ABOUT THIS TASK: From the data that follows, copy every line holding the string "MATQICVEELFAVPAHVLYEAFLDPHQMMRVGLGAPAEIDPKVGGRFSWFNKSIEGEITALTPNKEIQEKWRFAEWEPMVYSDVKMKFDAEESDTTRLTIEQSGIPLTDKFGNGNCDVRVREGWRQHILDRFEKVLGYPRQK".

THE INPUT:

++++++

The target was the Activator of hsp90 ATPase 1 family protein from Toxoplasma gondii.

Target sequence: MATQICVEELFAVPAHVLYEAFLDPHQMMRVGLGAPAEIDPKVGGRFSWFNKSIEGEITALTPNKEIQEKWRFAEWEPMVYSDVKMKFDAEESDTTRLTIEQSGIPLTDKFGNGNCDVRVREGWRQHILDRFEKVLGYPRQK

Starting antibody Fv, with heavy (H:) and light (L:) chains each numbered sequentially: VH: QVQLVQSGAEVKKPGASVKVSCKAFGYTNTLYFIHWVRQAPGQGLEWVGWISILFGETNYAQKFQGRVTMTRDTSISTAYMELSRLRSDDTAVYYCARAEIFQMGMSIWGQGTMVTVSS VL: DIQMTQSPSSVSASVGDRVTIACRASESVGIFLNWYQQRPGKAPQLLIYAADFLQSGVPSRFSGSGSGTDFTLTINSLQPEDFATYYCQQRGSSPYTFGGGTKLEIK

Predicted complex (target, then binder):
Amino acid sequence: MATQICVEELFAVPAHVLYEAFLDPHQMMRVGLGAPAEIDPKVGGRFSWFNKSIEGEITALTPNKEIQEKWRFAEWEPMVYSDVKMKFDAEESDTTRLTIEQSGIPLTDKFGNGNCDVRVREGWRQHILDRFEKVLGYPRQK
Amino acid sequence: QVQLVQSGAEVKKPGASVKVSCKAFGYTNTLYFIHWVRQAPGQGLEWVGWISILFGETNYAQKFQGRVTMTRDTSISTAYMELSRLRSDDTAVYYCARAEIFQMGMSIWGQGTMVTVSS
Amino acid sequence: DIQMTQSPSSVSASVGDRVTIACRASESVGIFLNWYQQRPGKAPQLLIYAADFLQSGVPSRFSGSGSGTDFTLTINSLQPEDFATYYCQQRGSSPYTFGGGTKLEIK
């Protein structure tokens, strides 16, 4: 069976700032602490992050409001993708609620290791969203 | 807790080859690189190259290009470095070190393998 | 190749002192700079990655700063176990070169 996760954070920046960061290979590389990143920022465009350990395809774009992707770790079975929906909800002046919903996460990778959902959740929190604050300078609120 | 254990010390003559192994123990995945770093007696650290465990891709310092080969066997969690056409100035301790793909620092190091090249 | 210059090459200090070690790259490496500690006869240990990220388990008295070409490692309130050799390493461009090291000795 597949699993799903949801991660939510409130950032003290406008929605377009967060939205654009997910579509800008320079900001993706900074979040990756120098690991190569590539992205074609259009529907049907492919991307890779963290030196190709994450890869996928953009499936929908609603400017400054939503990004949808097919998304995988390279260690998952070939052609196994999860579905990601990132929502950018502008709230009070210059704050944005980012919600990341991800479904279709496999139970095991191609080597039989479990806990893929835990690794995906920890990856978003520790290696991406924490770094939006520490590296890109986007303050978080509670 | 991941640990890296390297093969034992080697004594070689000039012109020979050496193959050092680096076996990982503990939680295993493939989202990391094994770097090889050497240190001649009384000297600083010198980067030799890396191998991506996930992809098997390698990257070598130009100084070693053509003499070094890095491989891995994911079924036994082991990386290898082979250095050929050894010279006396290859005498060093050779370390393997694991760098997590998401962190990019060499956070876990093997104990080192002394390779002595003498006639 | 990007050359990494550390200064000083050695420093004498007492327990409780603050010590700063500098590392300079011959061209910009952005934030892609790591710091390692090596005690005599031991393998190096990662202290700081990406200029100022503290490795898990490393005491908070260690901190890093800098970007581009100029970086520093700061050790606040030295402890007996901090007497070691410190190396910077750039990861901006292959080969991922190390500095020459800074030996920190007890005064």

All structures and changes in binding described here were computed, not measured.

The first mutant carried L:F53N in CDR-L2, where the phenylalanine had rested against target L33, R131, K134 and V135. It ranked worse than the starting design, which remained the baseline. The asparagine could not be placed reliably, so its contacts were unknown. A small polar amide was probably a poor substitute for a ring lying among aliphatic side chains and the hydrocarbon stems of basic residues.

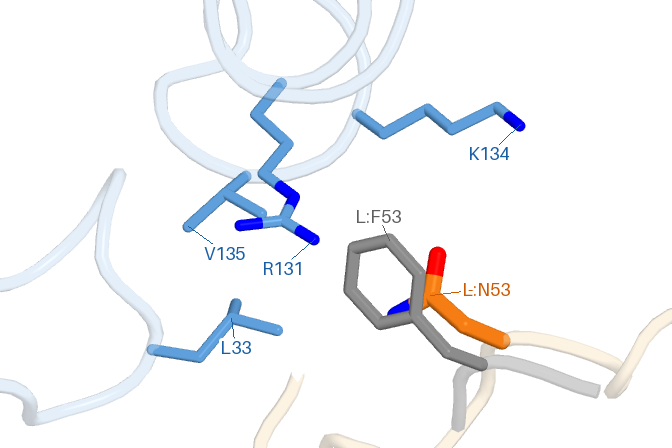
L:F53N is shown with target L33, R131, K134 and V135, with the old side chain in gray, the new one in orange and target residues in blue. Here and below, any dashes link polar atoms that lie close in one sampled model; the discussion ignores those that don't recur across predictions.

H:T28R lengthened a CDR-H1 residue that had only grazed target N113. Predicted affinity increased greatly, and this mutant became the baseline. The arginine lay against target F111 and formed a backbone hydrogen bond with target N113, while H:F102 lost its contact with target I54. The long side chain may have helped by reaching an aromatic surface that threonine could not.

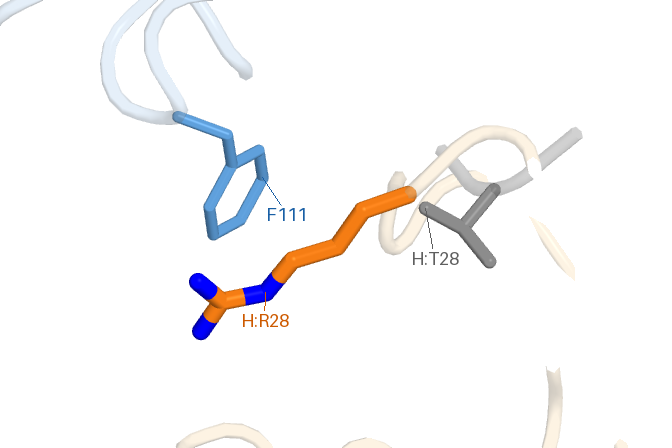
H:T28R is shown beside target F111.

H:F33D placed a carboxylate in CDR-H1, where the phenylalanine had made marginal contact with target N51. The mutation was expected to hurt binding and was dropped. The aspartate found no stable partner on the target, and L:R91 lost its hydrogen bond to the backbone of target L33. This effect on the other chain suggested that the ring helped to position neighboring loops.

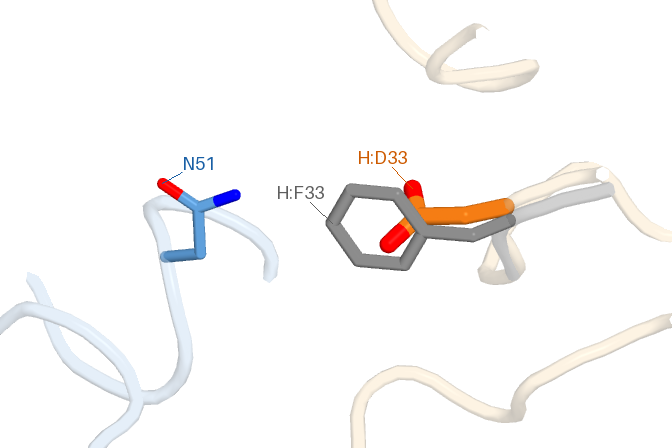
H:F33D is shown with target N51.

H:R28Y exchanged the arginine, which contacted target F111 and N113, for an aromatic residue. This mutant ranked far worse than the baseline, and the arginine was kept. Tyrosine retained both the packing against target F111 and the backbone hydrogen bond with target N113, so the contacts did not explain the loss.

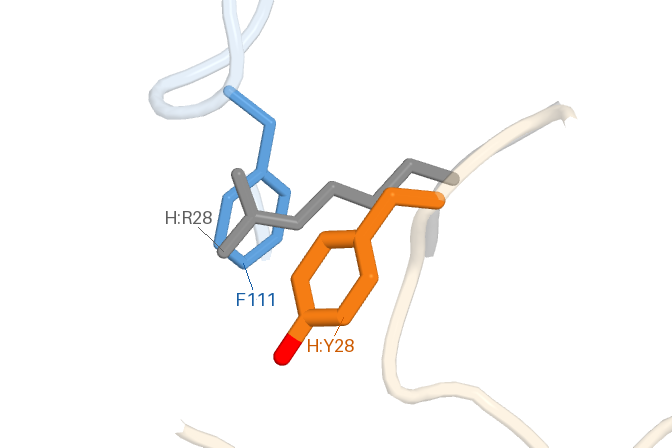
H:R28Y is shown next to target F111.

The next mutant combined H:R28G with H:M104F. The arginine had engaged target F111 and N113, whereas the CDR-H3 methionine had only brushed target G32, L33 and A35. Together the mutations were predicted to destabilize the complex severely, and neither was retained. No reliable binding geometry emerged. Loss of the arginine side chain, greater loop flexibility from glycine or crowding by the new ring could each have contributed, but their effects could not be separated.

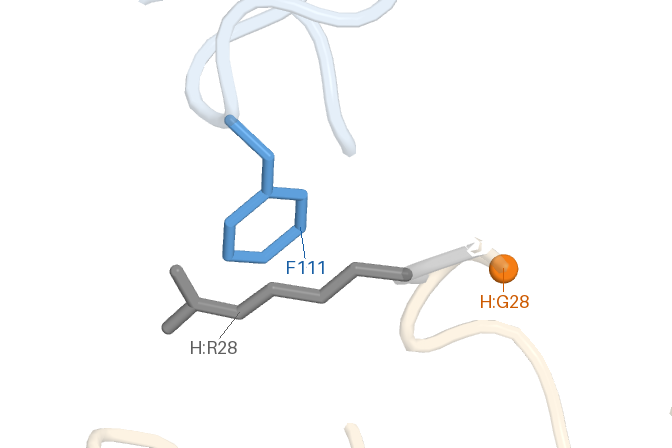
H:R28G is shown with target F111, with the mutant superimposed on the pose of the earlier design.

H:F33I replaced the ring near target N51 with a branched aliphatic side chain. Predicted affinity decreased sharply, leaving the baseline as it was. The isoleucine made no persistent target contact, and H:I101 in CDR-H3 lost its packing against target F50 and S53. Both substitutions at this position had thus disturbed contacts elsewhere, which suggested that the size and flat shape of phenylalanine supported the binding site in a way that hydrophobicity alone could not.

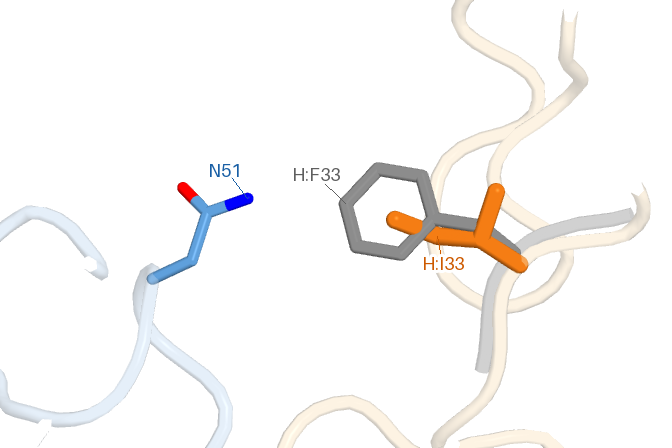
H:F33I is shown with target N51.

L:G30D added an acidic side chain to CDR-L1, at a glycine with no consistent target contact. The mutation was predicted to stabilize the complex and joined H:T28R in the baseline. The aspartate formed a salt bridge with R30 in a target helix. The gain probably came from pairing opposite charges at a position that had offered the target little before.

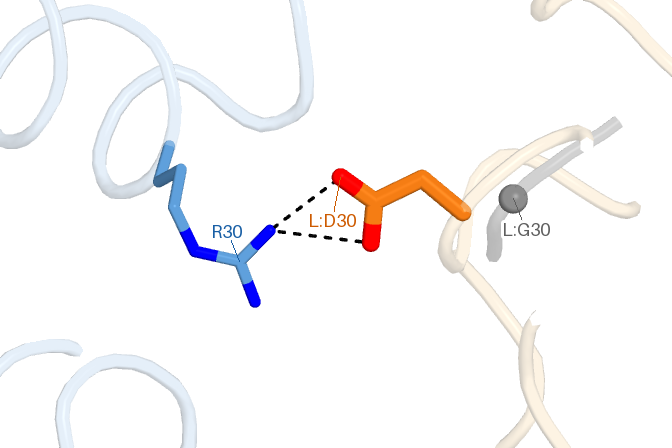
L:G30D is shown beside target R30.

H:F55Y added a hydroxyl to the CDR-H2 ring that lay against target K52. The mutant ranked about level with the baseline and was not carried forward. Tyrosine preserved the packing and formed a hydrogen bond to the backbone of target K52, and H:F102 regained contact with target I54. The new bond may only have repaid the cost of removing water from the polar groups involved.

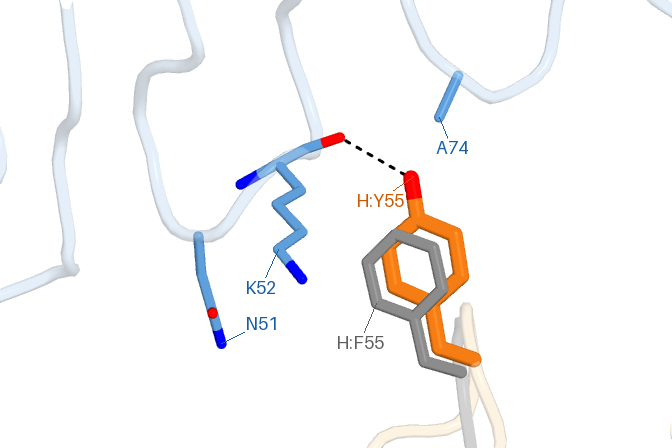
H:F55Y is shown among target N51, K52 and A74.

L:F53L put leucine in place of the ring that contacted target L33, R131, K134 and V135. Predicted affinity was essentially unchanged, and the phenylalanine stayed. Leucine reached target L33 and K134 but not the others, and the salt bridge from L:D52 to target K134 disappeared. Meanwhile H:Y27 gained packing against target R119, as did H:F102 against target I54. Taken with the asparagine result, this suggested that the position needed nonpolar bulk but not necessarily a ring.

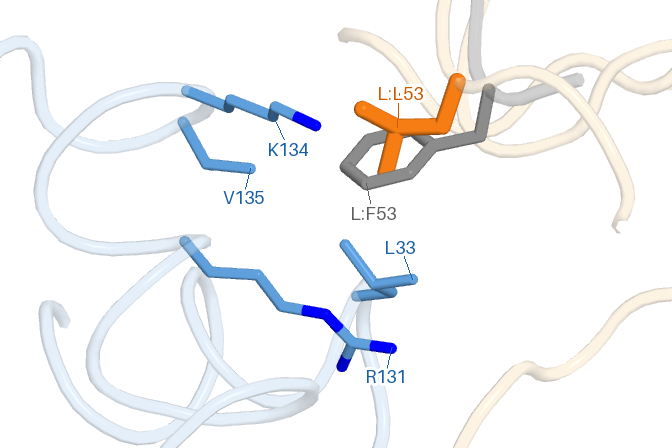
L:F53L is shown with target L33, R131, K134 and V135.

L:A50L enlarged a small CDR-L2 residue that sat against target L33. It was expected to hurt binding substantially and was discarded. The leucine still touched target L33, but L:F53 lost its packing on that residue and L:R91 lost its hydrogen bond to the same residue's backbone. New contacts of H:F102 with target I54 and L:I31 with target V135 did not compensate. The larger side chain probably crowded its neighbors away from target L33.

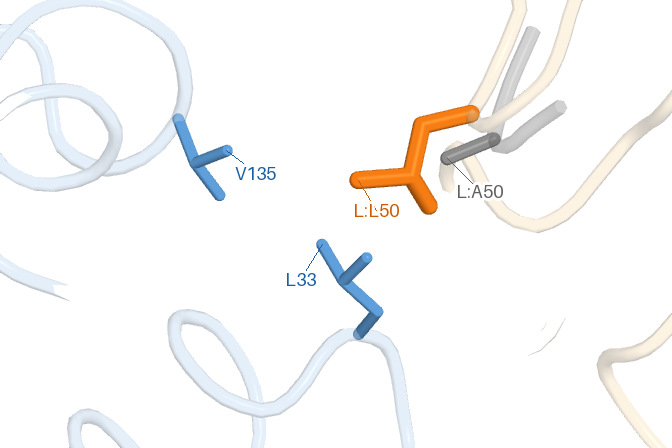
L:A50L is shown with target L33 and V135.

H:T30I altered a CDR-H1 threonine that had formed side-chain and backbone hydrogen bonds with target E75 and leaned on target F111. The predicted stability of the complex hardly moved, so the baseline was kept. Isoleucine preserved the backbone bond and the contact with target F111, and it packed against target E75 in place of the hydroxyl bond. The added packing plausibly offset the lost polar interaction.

++++++

WRITTEN ANSWER:
Target sequence: MATQICVEELFAVPAHVLYEAFLDPHQMMRVGLGAPAEIDPKVGGRFSWFNKSIEGEITALTPNKEIQEKWRFAEWEPMVYSDVKMKFDAEESDTTRLTIEQSGIPLTDKFGNGNCDVRVREGWRQHILDRFEKVLGYPRQK
Amino acid sequence: MATQICVEELFAVPAHVLYEAFLDPHQMMRVGLGAPAEIDPKVGGRFSWFNKSIEGEITALTPNKEIQEKWRFAEWEPMVYSDVKMKFDAEESDTTRLTIEQSGIPLTDKFGNGNCDVRVREGWRQHILDRFEKVLGYPRQK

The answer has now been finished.